How entirely intelligible, one had almost written, how Irish, it all is. Between the issues raised in the controversy over the " Ne Temere " decree and these domestic questions in Persia what a little way, after all, separates us ! The secular and democratic forces standing for the equal rights of all Persians, irrespective of religion, the high clerical party clinging to special privileges for Muslims, and yet amongst the

clergy, again, those whose love of national independence, or perhaps more correctly, hatred of what in Ireland is often called " infidel foreign influences," made them valuable champions of the popular cause.
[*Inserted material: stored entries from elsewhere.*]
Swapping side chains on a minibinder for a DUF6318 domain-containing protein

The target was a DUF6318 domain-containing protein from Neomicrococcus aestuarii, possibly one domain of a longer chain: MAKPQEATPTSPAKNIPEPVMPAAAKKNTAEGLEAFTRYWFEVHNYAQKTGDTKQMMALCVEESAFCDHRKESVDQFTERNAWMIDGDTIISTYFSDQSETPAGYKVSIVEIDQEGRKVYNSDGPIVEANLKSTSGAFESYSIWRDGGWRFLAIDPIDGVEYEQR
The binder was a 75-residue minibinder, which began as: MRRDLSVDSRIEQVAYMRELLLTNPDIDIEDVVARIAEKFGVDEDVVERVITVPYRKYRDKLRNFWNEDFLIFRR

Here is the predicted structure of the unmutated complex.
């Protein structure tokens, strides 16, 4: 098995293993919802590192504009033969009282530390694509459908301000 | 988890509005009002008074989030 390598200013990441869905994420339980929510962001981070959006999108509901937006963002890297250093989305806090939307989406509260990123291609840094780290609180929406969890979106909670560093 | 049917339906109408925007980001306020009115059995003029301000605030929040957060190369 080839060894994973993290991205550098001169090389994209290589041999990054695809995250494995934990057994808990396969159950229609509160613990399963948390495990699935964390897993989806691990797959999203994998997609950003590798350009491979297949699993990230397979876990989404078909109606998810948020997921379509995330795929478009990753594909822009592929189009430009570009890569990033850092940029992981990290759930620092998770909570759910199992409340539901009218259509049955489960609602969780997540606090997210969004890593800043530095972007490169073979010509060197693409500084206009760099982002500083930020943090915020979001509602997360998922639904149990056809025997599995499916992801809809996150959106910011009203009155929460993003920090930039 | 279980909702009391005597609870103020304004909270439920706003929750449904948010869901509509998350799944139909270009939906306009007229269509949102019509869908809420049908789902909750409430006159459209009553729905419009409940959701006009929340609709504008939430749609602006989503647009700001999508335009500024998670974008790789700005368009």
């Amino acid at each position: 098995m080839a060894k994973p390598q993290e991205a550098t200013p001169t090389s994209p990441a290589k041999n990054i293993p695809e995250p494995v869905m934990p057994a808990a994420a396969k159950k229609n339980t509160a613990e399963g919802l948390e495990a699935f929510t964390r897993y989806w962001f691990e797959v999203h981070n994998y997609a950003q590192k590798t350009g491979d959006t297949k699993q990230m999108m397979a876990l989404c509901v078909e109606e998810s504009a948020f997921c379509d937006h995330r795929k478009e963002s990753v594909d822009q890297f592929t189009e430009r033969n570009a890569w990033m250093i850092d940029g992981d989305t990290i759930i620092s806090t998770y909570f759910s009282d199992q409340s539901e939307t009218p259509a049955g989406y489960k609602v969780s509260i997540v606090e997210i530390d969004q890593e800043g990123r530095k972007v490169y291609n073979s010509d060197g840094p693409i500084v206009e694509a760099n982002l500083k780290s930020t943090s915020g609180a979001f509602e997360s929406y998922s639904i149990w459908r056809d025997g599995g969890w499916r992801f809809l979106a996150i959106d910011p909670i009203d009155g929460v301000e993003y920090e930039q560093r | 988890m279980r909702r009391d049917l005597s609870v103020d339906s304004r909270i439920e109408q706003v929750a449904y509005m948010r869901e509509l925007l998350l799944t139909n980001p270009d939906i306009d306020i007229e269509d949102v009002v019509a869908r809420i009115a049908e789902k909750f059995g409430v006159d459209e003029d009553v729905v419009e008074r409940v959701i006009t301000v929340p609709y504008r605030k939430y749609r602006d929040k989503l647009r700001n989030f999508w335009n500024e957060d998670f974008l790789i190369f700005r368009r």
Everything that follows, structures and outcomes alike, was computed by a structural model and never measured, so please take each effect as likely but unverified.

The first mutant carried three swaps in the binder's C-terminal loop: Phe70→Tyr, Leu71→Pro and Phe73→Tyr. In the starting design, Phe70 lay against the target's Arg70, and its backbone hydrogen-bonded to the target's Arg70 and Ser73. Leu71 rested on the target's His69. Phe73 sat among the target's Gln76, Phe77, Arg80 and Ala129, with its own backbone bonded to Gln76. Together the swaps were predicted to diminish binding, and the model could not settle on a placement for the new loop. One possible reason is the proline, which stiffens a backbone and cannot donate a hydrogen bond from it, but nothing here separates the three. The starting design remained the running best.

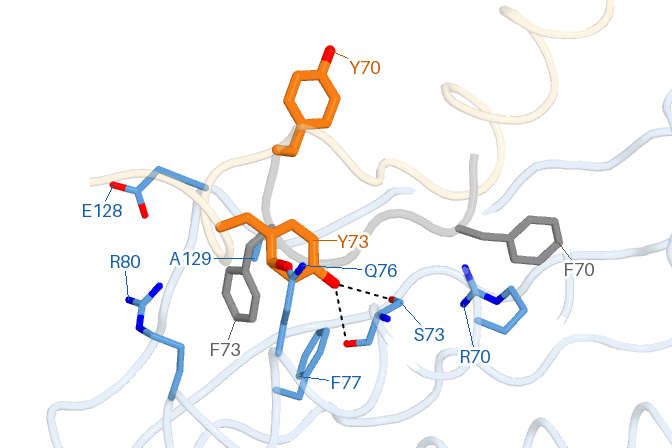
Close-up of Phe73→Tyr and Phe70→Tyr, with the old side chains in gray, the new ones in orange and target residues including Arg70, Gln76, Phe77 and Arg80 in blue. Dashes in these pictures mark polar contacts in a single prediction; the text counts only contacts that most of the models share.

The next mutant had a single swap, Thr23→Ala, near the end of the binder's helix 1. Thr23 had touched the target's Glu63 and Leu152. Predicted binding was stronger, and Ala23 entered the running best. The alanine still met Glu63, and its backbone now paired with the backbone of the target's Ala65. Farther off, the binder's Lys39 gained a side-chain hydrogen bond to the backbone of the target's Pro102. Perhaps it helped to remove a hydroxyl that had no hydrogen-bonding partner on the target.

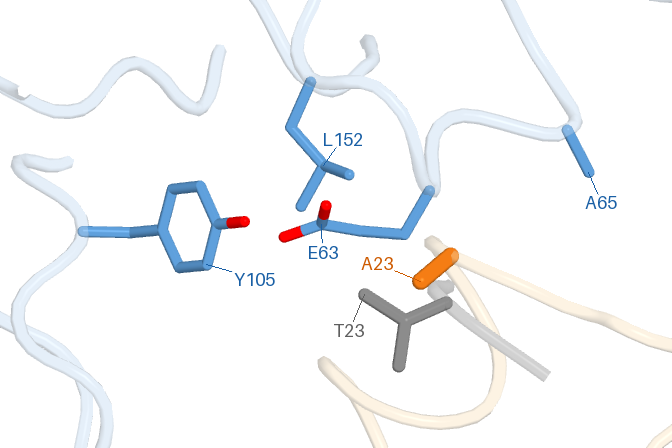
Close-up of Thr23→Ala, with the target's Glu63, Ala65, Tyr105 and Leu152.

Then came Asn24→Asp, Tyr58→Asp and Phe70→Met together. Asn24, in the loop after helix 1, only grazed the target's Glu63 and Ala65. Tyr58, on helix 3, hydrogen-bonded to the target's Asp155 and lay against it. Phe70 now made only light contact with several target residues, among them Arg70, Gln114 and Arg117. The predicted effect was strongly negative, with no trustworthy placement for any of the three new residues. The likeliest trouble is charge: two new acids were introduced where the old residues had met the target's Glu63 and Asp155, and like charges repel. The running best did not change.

There are many lessons of worth to be drawn from this story of Persia's heroic effort at self-regeneration. With nations as with individuals, reform cometh from within. And though external condi- tions may favour or thwart and external example stimulate it, yet not by external authority can it ever be compelled. In the case of Persia, also, we learn the essential unity of the human problem under all its different phases and the futility of the philosophy of Western despots who, anxious to dominate and exploit the East, set up the pleasant doctrine that the peoples of the East love despotism, and thus fundamentally differ from the peoples of the West. The laws of human nature are not suspended east of Suez, and there is not a single political struggle in the East to-day that has not its counterpart either in the recent history or the contemporary convulsions of the West. It is in this realisation of human kinship, this shattering of the pride of race and the pride of power and the pride of religion, as well as in the wealth of social experience which now opens before humanity that there lies the greatest hope of moral advance, alike for the Eastern and the Western world.